La frialdad que ella desprendía en sus rutinas diarias, le hacían ser una mujer distante, observadora y tenaz. Alguien que gobernaba las emociones hasta tal punto que el miedo se convirtió en un aura que le acompañaba cada día. Así era en su trabajo y en sus quehaceres cotidianos. Un control maldito que durante mucho tiempo no supo desatar. El caos se alejaba de ella poniendo pies en polvorosa, dedicada a sus fijaciones y rutinas, a ese nivel de control exagerado que sin darse cuenta la había sumido en un océano de soledad inmensamente profundo. Se dedicó entonces a sumergirse en él.

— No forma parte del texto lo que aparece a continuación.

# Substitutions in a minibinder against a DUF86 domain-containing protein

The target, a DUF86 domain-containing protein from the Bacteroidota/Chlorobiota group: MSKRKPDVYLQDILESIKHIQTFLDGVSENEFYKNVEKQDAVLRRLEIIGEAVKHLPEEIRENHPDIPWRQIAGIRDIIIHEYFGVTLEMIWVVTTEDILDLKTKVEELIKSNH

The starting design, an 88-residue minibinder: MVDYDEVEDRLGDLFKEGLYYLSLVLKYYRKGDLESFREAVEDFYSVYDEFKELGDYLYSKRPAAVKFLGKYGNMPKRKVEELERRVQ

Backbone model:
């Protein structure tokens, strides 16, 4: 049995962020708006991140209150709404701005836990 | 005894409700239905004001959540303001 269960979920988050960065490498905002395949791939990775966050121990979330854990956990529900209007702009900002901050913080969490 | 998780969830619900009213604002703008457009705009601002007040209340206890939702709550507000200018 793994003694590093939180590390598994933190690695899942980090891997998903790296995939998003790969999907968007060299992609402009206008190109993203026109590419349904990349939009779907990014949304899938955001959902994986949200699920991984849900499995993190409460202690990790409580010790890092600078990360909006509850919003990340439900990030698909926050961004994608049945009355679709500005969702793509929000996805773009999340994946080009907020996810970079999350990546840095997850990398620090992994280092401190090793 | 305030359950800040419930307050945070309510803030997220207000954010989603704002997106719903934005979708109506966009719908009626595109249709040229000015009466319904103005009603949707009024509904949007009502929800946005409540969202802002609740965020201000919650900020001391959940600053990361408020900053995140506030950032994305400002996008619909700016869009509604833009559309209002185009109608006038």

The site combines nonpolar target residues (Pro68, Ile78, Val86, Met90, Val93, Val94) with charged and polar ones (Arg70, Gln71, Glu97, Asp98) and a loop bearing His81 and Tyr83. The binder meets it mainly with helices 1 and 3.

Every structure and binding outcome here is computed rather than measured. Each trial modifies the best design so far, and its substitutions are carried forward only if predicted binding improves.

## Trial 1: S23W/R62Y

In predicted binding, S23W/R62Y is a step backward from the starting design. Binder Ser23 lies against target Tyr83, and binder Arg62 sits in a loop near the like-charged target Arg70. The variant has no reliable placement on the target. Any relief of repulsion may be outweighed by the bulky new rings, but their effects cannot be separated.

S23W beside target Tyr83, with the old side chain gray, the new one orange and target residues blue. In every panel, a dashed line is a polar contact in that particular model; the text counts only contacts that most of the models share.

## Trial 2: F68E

La vida alborotada y la pasión por la improvisación, la cultura del arte simbólico de hacer lo que en ese momento fuera necesario y de la manera menos controlada posible, fue un choque brutal de sentimientos y consciencias. Allí sumergida, en el azul constante de su fondo oceánico llegaron las burbujas caóticas de aquel hombre que nadaba con una sonrisa y buscando las perlas que luego dejaría sobre la playa. Arriesgaba todo por nada, pero obtenía de aquel desbarajuste todo lo necesario. Los rayos de luz penetraron en aquel instante. Los pensamientos de ella se convirtieron en un choque brutal de sentimientos, emociones y conflictos. Entonces su orden fue invadido por el caos. La vida cotidiana dejó de ser una cuadrícula milimetrada para convertirse al principio en una odiosa subida y bajada de colinas de hierba fresca y dunas de fina arena. Se quedaba sin aire en las subidas y se le encogía el estómago en las bajadas. Nada podía controlar, se le escapaban las decisiones de entre los dedos y sin darse cuenta comprendió que aquello era lo que necesitaba. Dejó de pensar y se dejó llevar por aquella vorágine de risas y acciones completamente aleatorias.

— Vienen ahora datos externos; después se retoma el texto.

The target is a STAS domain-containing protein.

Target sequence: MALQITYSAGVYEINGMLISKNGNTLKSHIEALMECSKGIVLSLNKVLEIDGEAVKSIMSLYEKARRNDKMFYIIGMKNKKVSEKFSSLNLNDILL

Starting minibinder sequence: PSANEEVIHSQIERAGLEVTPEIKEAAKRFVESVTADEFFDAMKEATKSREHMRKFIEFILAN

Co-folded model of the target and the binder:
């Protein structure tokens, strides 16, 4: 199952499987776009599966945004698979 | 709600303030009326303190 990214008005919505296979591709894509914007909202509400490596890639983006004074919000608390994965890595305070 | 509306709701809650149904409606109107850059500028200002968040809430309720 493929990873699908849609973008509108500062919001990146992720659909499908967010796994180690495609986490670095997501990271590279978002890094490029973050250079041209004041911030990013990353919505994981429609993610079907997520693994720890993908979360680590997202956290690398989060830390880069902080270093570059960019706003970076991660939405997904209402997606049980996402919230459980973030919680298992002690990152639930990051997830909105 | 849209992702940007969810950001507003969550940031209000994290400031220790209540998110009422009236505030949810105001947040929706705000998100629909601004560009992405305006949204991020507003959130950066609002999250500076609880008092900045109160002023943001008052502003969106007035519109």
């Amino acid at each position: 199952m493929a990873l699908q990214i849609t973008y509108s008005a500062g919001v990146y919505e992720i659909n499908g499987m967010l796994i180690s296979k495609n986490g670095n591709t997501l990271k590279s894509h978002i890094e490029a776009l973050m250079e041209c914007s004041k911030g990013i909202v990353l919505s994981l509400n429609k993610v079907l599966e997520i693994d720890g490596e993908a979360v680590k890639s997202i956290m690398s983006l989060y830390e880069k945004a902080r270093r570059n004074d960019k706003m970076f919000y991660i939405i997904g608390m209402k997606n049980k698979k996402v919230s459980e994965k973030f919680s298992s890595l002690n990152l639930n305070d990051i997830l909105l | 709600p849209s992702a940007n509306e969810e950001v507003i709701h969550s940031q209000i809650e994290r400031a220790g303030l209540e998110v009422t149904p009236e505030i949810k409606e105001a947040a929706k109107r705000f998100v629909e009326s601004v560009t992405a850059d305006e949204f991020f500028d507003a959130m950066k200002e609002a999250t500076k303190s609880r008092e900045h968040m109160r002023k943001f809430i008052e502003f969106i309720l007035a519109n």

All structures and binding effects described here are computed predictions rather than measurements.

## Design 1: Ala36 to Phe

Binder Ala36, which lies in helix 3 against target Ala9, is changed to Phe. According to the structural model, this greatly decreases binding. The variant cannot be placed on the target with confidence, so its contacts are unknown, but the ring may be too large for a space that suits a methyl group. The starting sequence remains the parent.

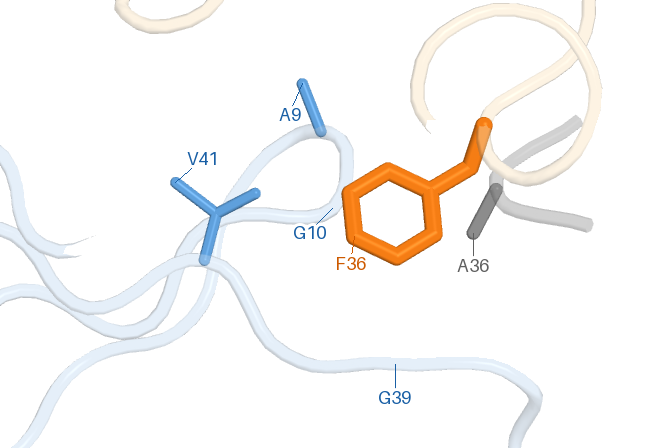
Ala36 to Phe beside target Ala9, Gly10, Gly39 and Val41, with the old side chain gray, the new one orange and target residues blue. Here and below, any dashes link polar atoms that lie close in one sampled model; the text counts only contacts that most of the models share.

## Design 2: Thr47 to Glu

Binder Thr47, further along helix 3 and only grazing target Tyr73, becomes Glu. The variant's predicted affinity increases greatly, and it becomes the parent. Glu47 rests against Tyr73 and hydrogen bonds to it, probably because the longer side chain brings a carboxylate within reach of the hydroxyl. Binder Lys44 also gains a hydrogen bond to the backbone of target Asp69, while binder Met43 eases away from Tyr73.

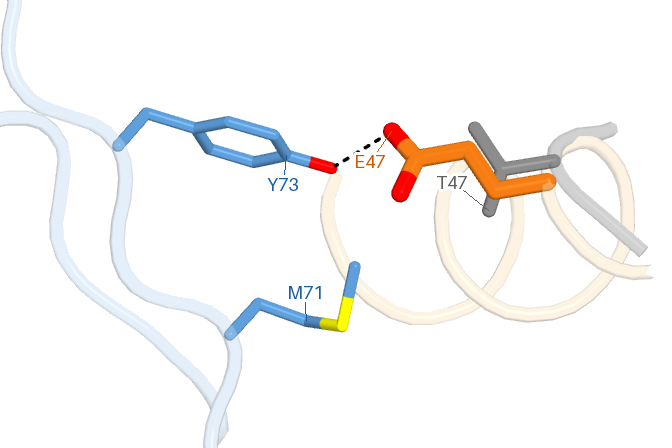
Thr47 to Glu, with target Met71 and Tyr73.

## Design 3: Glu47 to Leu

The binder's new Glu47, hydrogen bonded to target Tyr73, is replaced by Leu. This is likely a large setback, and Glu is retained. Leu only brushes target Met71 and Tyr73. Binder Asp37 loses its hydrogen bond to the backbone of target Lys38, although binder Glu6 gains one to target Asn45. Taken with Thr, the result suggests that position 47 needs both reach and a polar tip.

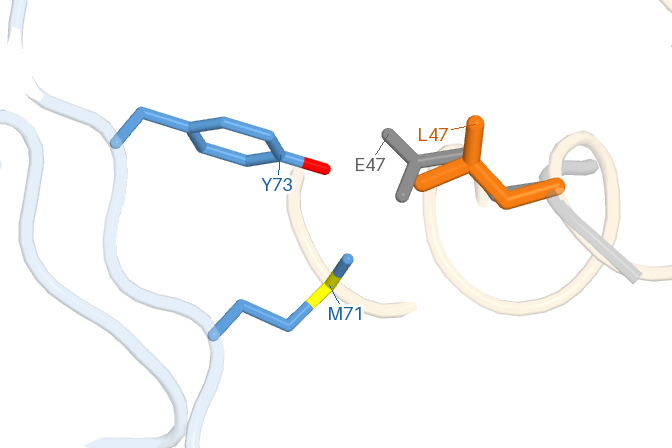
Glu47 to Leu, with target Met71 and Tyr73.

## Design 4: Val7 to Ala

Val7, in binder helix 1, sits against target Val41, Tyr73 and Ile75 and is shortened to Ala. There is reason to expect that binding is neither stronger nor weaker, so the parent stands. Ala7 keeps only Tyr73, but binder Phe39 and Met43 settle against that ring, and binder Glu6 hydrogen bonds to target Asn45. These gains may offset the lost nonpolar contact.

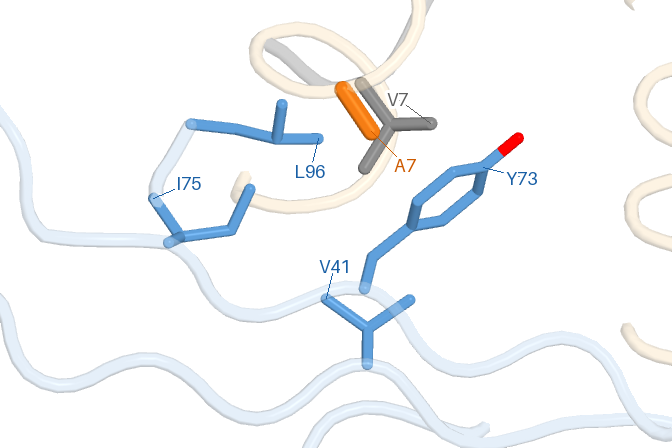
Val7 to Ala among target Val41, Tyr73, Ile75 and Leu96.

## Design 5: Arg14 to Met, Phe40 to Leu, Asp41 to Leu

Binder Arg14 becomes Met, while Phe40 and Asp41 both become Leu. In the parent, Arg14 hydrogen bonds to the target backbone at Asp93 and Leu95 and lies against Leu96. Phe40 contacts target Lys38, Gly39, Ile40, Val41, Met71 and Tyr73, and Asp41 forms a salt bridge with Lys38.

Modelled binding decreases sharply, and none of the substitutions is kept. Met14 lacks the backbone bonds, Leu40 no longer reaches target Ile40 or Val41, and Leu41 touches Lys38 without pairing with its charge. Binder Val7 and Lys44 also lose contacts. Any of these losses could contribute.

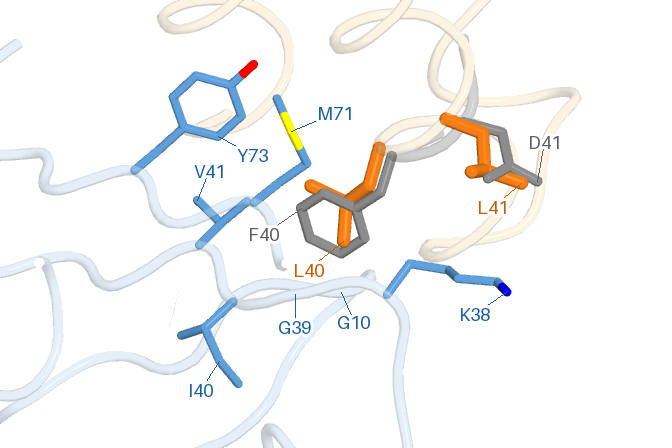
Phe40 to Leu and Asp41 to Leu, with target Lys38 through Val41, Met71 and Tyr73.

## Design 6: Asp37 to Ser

Cuando coincidieron entre las sábanas descubrió que el caos se convertía en una lujuria fría, absolutamente diferente a lo que estaba acostumbrada. Fue ahí donde conoció otro tipo de rutinas, unos rituales tan precisos que él se transformaba en calma absoluta y ella lo sentía en la paz, el dolor y la presión. Cada uno tenía el control del otro en alguna faceta y se dejaban llevar en otras. Aquella frialdad mecánica le hacía sacar el calor interior que la soledad había estado guardando durante tanto tiempo. Quizá es lo que le faltaba a todo el mundo, el equilibrio perfecto de los extremos y unos extremos tan violentos que solo daban calma.